* [Assignment]: Where the word "model" occurs in a line of the data, return the whole line.
-=-=-
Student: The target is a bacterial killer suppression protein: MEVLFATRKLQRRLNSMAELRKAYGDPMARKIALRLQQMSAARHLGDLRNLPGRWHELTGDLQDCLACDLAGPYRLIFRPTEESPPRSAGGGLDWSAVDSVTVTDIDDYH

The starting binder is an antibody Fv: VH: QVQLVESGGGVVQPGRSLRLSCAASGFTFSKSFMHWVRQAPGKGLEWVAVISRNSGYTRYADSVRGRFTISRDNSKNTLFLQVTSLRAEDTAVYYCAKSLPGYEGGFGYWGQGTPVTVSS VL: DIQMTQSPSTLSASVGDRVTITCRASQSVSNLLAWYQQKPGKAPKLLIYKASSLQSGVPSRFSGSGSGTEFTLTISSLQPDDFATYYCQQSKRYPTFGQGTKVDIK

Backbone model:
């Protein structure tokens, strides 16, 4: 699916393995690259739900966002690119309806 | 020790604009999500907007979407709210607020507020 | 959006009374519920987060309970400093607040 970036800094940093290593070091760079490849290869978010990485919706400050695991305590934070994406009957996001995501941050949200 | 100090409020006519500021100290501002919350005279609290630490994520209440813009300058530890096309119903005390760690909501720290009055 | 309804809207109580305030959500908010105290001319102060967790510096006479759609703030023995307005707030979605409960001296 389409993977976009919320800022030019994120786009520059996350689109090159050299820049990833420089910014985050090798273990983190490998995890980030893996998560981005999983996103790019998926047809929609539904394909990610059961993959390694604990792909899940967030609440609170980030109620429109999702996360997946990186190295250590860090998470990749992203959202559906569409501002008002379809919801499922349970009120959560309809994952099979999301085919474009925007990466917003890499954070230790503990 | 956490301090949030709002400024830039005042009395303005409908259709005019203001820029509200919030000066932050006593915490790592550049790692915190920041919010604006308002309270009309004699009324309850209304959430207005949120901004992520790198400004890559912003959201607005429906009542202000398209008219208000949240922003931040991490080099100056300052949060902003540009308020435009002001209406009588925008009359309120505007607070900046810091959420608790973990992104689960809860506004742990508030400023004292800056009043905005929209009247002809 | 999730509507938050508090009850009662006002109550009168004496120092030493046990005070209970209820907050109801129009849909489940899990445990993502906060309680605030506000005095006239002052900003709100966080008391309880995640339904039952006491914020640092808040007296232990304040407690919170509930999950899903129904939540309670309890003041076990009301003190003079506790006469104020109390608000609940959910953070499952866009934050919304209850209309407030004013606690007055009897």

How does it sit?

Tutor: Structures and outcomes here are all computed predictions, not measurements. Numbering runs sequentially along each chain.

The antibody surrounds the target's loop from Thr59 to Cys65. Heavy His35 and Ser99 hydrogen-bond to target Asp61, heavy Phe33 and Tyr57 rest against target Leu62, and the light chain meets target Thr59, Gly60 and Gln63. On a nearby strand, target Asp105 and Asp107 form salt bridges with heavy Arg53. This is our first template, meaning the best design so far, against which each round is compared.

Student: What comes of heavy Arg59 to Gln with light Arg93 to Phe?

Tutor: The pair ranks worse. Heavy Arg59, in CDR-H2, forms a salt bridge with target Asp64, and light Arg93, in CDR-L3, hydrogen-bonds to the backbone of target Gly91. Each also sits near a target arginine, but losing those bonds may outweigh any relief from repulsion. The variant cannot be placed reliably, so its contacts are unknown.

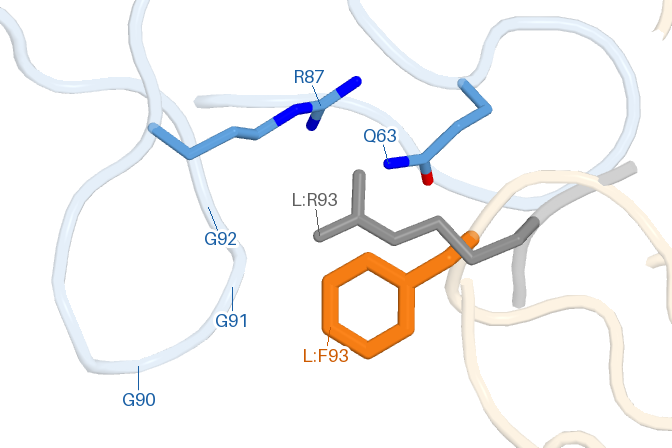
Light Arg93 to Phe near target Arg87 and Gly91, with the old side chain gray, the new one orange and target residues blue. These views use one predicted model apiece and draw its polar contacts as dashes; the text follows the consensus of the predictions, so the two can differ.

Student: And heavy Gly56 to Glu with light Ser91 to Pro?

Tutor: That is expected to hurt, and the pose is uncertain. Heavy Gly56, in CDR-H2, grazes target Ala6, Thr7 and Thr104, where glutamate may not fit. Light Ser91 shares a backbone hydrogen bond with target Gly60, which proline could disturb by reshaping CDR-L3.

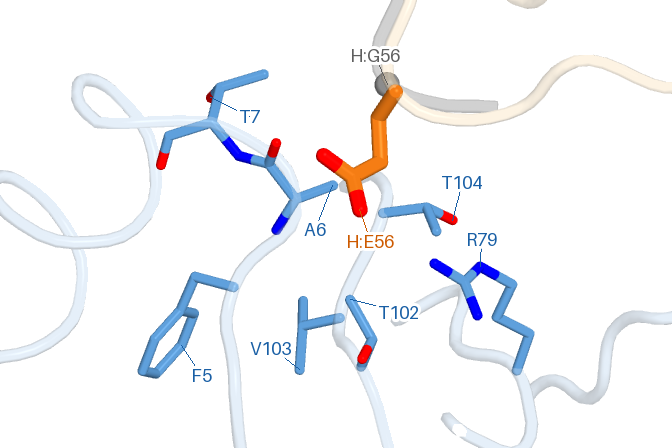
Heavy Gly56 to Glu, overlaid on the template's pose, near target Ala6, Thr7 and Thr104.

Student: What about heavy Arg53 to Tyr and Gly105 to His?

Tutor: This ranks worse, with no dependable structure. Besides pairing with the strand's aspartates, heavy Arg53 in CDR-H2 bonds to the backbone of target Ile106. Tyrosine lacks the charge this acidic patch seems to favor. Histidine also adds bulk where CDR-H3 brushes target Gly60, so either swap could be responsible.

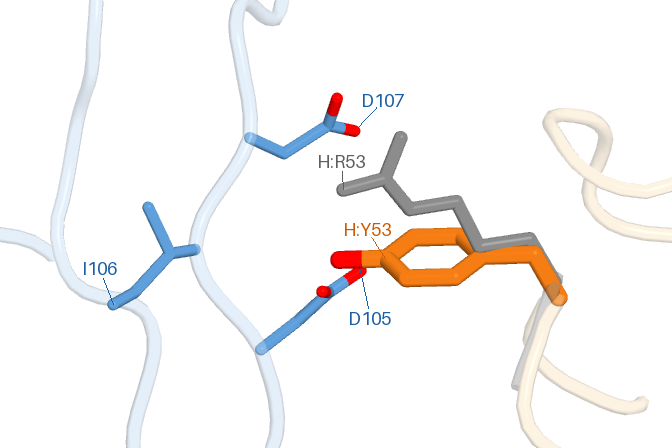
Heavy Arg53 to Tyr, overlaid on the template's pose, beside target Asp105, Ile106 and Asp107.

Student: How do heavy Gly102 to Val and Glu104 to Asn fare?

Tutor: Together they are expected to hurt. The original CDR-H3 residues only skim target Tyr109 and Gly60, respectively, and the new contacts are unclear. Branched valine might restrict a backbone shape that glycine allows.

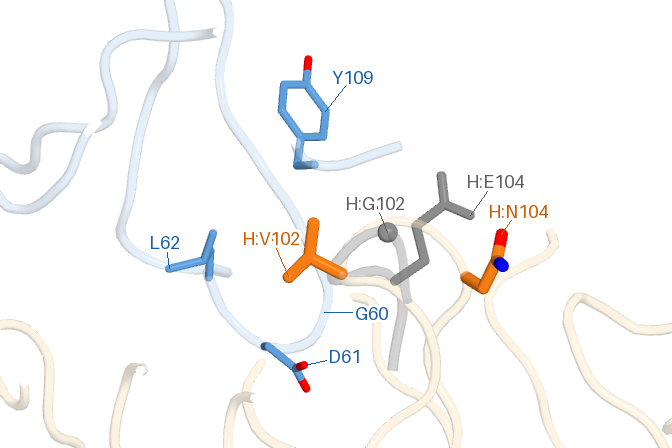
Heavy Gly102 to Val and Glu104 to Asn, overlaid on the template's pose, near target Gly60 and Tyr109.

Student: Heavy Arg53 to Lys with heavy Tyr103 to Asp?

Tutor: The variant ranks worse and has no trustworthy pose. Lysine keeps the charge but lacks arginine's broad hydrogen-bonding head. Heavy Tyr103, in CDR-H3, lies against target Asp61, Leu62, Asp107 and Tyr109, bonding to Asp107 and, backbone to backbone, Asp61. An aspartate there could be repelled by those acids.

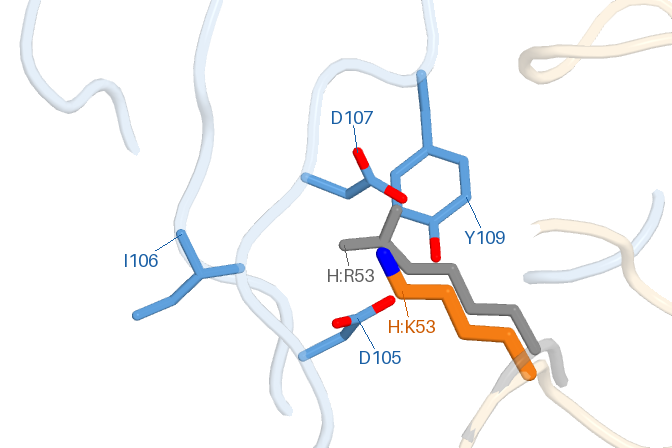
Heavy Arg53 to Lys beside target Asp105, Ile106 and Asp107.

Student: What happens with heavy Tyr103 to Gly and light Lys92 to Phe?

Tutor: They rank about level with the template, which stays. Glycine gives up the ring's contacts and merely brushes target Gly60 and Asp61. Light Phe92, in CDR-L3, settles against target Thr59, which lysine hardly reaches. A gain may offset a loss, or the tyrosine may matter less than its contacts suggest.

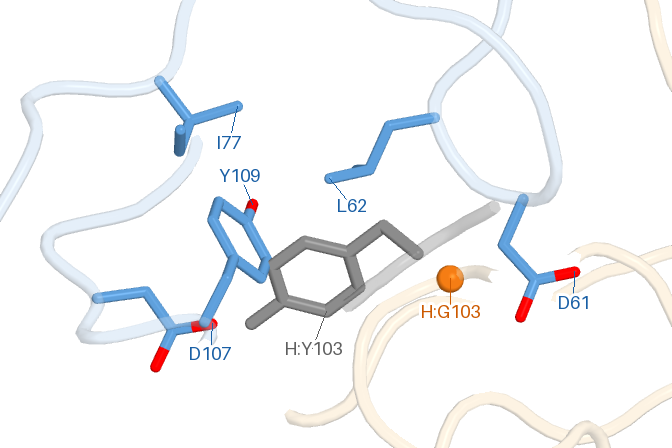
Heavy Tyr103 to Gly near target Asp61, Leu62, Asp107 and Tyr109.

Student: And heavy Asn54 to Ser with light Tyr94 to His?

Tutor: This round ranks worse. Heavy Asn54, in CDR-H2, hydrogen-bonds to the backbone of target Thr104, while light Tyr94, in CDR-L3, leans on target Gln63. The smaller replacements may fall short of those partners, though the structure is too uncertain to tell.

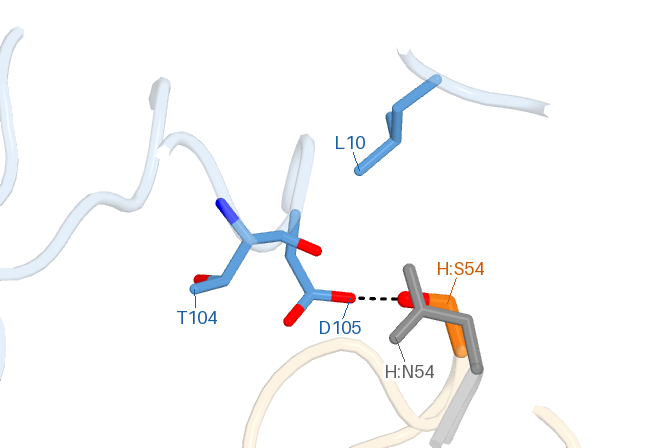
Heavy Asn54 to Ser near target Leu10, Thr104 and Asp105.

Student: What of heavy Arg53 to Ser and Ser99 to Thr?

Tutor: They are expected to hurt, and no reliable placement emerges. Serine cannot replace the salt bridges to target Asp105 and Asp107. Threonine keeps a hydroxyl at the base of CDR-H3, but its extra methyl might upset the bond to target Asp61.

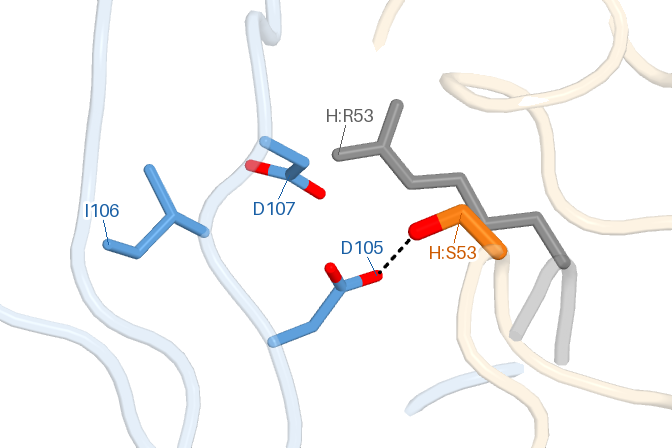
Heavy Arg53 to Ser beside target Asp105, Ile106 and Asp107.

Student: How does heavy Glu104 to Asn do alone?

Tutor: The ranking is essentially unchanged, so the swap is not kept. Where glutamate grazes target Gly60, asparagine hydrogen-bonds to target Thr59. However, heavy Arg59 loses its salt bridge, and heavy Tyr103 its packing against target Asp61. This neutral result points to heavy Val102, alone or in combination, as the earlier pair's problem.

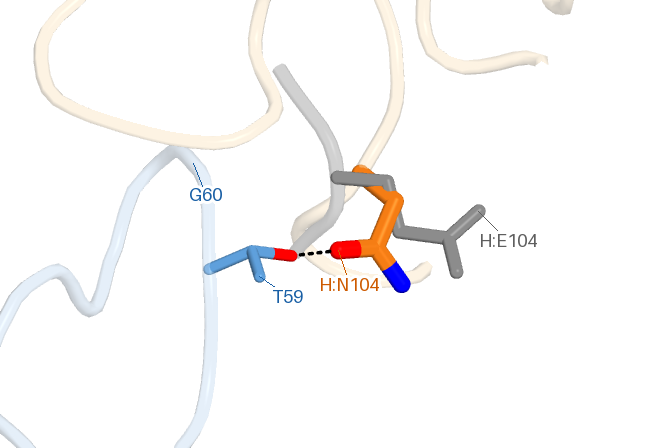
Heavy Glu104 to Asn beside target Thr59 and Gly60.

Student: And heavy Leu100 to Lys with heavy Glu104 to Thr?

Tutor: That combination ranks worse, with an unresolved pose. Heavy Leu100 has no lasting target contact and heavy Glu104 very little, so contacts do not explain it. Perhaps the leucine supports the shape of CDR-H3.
-=-=-
* [Written reply]:
Backbone model:
Light Arg93 to Phe near target Arg87 and Gly91, with the old side chain gray, the new one orange and target residues blue. These views use one predicted model apiece and draw its polar contacts as dashes; the text follows the consensus of the predictions, so the two can differ.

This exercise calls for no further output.